Things now turn back to the 5th Circuit where, two days after the final rule’s announcement, business groups asked the court to remove its stay and remand the case to the district court for further proceedings. The groups argued that the U.S. Supreme Court’s decision in Biden v. Texas, which involved a regulatory action by the U.S. Department of Homeland Security, “is instructive here, given the similarity of the procedural posture of that case and this case.”
Meanwhile, the Biden administration issued its own motion on Jan. 12, invoking a separate Supreme Court precedent to motion for vacatur of the district court’s judgment finding that the government overstepped the APA.
The government argued that its publication of a new final rule “rendered moot the question whether the prior independent contractor rule was properly delayed and withdrawn” and that, subsequently, the district court decision should be vacated in accordance with Supreme Court precedent in United States v. Munsingwear Inc.”
Back-and-Forth Over Motion for Vacatur Ensues
On Jan. 18, the business groups filed a response opposing the government’s motion, arguing that the case is not moot and that the motion for Munsingwear vacatur is flawed.
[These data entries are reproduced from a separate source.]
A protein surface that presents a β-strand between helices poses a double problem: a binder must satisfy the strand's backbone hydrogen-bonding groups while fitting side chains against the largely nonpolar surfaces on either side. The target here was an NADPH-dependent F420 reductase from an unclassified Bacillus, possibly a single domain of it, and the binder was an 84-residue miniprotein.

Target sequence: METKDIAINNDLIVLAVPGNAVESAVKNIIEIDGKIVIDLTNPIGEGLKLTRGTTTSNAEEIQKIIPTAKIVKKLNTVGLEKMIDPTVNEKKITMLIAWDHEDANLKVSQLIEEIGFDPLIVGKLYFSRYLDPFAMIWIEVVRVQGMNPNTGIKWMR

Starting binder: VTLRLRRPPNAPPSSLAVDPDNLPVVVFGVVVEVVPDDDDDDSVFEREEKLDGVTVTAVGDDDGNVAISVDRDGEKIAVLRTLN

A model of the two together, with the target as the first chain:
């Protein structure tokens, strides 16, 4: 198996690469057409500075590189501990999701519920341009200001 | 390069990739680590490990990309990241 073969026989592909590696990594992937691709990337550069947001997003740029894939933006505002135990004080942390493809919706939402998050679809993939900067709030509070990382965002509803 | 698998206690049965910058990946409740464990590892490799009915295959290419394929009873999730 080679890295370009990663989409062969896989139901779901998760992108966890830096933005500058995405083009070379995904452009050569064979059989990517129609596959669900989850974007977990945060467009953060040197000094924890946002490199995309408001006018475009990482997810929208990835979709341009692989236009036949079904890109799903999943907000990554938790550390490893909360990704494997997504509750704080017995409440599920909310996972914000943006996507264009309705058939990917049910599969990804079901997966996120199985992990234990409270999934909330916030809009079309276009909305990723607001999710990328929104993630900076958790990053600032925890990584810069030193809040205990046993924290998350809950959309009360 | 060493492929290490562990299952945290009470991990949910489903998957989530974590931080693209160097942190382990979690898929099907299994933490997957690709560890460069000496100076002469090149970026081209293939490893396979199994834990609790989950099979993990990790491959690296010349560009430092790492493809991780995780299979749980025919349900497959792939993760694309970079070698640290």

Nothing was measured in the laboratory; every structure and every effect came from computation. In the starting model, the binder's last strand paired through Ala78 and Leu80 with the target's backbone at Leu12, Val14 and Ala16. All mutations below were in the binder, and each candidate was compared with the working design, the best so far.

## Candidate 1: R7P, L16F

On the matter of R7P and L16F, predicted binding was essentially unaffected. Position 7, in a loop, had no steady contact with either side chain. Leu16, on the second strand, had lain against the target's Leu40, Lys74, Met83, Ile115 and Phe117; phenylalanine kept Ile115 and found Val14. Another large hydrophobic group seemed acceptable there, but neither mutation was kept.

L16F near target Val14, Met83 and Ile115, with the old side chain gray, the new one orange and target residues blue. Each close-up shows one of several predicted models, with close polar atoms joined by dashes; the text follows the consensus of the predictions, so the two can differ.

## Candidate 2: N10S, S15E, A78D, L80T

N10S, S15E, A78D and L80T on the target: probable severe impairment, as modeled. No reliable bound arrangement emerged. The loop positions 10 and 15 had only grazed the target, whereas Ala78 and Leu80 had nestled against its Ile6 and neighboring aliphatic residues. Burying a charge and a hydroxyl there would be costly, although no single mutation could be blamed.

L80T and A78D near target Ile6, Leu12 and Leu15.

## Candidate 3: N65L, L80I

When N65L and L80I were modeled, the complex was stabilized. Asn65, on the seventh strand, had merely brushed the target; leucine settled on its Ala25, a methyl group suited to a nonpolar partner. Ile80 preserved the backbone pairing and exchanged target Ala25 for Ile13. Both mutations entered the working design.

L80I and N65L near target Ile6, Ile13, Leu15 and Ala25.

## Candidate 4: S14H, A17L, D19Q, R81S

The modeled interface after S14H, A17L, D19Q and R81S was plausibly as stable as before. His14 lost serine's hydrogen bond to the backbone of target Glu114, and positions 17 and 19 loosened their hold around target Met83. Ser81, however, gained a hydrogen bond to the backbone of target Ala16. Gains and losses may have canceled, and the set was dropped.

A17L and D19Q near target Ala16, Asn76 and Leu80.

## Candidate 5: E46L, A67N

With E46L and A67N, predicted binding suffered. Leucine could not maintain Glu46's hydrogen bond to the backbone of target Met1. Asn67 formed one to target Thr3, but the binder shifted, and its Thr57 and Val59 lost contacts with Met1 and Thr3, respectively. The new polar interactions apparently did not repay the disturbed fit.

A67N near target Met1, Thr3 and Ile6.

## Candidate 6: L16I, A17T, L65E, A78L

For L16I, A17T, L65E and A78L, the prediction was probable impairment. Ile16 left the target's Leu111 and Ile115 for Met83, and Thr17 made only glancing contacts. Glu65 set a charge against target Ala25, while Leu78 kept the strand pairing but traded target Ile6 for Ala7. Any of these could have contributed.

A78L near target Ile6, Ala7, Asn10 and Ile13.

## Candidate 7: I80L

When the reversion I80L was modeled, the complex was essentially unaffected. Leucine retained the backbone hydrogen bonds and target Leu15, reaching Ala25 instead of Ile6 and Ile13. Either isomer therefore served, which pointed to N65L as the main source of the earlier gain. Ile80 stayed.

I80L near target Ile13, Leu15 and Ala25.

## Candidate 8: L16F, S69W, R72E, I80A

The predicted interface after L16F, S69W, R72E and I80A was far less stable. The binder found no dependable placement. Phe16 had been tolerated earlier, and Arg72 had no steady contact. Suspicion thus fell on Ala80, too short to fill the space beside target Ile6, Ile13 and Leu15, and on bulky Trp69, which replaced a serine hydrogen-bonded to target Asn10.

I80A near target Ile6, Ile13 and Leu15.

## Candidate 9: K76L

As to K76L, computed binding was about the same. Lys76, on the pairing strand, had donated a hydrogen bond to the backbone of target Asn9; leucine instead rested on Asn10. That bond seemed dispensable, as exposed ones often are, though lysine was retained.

Aside from the point of mootness, “vacatur is an extraordinary remedy that the Supreme Court has been clear should not be wielded lightly,” the business groups wrote. “In particular, vacatur is inappropriate because the case did not become moot through ‘happenstance’ or for reasons outside [DOL]’s control [...] Rather, any claimed mootness is the direct result of [DOL]’s own concerted, voluntary action, precluding vacatur as contrary to the public interest.”
Then on Monday, U.S. Department of Justice attorneys submitted a reply in support of the motion for vacatur, countering that the business groups’ response “rests on a misunderstanding of Supreme Court precedent.”
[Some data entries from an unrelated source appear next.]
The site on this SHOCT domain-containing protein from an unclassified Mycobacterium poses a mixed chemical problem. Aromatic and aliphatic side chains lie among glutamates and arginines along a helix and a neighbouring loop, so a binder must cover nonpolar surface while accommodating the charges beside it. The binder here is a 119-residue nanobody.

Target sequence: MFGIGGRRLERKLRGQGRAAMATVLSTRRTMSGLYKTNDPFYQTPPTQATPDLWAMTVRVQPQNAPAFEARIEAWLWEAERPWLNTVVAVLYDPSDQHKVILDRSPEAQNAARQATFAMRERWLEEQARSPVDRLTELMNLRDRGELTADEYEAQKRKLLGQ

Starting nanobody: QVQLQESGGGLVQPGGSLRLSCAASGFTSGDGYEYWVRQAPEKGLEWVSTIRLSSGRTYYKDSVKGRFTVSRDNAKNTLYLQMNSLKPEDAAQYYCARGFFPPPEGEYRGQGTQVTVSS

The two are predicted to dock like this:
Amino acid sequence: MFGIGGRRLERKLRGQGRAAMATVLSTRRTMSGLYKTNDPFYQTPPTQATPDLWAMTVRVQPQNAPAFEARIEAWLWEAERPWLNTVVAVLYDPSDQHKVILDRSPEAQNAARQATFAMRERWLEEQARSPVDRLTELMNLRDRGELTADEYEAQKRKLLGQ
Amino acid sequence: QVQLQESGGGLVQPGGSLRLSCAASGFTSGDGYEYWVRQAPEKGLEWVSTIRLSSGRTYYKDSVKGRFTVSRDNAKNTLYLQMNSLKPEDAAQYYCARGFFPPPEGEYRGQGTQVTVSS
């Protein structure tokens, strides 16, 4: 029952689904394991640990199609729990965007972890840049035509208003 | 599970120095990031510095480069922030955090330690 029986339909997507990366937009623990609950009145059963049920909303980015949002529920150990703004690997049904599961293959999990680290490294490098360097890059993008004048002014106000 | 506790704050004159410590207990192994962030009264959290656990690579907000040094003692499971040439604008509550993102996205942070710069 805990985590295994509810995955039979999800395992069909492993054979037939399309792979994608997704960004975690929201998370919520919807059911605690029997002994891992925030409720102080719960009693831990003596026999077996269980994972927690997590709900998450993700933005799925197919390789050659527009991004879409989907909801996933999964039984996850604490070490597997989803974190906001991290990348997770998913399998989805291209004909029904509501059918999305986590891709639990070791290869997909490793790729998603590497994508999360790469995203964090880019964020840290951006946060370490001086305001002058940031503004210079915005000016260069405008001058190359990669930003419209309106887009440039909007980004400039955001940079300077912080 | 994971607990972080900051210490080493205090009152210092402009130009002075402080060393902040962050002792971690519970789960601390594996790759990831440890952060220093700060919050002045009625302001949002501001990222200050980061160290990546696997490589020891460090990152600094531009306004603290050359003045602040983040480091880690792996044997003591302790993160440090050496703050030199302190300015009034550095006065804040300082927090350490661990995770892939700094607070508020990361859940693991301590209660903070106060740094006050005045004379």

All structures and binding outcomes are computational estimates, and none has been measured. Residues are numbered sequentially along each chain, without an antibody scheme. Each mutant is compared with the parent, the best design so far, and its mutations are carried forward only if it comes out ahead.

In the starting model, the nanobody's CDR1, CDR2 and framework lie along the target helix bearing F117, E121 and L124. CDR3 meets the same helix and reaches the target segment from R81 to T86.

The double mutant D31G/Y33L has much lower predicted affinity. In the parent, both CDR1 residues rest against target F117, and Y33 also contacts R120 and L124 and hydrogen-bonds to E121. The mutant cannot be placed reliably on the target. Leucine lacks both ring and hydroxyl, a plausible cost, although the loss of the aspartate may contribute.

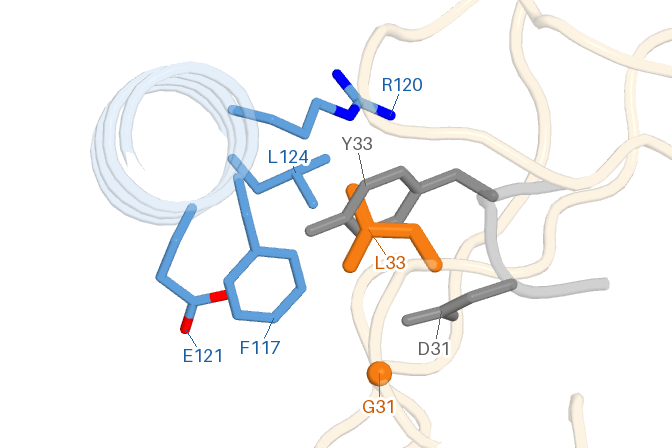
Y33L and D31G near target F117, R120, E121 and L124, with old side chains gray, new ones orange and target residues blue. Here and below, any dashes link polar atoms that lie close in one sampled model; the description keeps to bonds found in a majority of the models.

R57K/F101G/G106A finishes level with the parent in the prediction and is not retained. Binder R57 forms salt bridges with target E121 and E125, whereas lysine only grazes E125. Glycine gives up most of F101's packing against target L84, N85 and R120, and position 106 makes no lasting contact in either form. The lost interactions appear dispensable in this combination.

The back-and-forth continued later the same day when the business groups submitted yet another reply to the Biden administration that argued for a remand to the district court. Among other points, the groups argued that the 5th Circuit’s ruling on the government’s motion to vacate “should have no bearing on the Associations’ motion to remand, which [DOL] does not seriously contest.”
While employers await further holdings from the 5th Circuit, the final rule is also being contested in a Georgia federal district court, where a group of freelance writers and editors sued to enjoin the rule. Employers may still opt to plan to comply with the rule despite the possibility that it could be put on hold, an attorney previously told HR Dive.